The reality of our situation would hit me, and it was always overwhelming. I wondered how I could go on. Or how I could leave her there, knowing it was only tubes and machines that kept her breathing and her heart beating.

I realized over and over just how serious it is for a baby to leave the womb so early.
And then I would forget again… because there was no other way to go on. It was the only way to function. To forget, and to once again let myself believe things weren't all that serious. That my girl was just like any other baby. That if the machines failed, she could still make it. I wasn't lying to myself, I was simply forgetting. And forgetting made it possible to endure each of those 40 days.
And forgetting makes it possible for me to endure now. If I remember, really fully recognize, just how fragile my baby was at birth, I would wrap her up in a bubble and never leave her side. In the moments when I remember, I become a crazed mama bear, ready to fight tooth and nail against anything that dare threaten my baby, like the sound of a cough or the smell of a cigarette.

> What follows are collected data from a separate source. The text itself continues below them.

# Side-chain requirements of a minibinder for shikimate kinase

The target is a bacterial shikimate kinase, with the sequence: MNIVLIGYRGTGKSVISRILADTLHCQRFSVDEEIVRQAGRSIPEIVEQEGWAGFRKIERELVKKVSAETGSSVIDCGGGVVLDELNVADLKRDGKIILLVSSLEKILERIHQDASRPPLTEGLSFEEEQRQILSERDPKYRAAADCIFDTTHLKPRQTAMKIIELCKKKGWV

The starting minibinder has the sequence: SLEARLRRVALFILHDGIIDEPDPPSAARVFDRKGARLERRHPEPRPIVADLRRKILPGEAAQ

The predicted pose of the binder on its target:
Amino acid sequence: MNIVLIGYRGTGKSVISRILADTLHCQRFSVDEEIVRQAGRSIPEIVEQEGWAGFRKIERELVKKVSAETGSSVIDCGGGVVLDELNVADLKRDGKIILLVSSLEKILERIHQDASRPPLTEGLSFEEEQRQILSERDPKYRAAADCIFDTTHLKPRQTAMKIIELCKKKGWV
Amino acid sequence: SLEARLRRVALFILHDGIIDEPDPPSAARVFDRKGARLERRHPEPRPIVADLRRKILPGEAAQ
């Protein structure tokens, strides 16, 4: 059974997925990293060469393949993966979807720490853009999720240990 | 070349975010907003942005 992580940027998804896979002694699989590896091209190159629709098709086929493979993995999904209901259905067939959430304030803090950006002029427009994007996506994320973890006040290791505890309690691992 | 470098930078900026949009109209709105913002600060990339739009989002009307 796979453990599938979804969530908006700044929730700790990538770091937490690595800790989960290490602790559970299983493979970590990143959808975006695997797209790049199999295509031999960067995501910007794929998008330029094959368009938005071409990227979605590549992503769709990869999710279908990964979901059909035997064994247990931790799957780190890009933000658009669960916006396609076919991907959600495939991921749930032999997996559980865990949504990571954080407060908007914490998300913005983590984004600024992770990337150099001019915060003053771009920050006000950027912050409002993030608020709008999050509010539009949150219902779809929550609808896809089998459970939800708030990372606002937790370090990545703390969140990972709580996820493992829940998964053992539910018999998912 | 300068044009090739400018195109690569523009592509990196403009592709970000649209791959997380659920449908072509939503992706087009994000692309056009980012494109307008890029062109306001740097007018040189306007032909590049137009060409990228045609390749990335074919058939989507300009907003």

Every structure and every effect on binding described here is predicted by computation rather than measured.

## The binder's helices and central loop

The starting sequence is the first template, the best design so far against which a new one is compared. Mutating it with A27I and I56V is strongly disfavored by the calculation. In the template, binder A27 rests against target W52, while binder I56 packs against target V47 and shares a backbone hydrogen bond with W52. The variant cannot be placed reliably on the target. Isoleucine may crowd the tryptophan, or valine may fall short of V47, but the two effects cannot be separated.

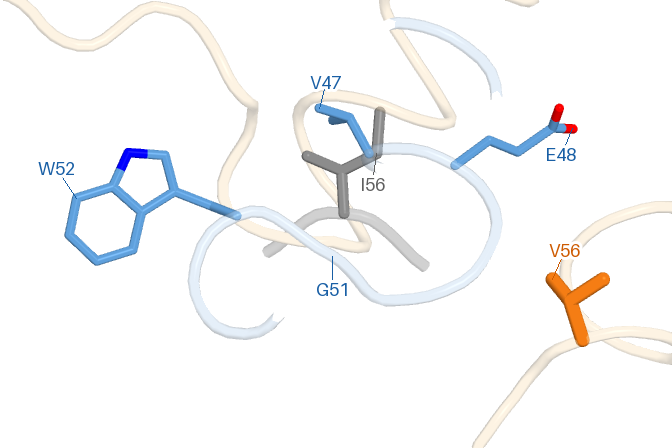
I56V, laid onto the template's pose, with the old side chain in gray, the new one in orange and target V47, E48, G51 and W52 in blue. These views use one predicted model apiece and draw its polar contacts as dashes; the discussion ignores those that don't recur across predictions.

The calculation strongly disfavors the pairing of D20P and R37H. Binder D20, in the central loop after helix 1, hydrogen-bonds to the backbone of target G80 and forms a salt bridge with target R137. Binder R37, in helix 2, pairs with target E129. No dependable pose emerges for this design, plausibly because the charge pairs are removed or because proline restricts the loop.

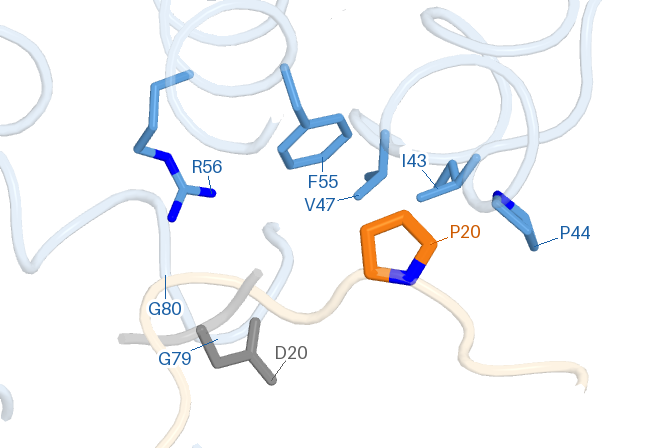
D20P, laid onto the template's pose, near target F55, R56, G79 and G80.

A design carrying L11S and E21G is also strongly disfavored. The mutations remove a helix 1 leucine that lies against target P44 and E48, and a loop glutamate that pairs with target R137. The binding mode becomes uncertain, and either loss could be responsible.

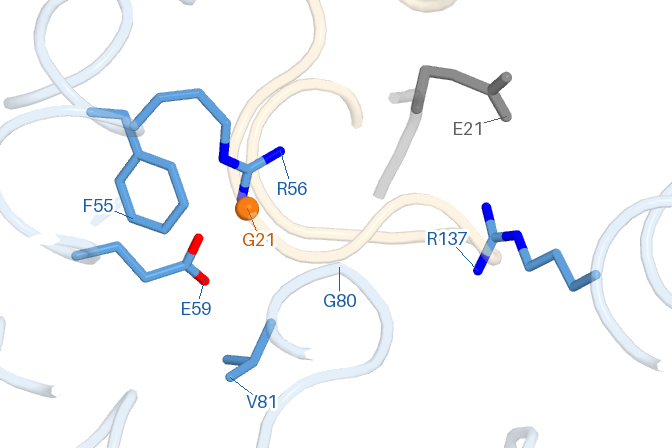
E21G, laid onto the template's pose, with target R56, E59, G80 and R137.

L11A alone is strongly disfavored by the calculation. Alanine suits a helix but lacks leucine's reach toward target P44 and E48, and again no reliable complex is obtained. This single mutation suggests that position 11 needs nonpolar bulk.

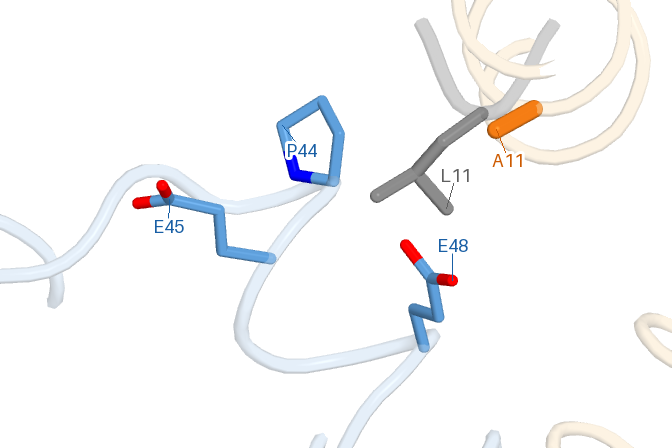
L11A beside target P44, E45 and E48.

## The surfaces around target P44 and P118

I think, "don't you know my baby was born with sick lungs?!?" As if it should be written on her forehead for all to see.
But when I forget I can relax. I can enjoy my baby's early months, I can appreciate this time that I have, and stop grieving for the weeks she wasn't in my arms.
I am grateful for forgetting. And I am grateful for remembering. But I am always grateful for once again, forgetting. It's a cycle that I feel is necessary. Necessary to continuing forward. And necessary for treasuring the miracle that is my daughter.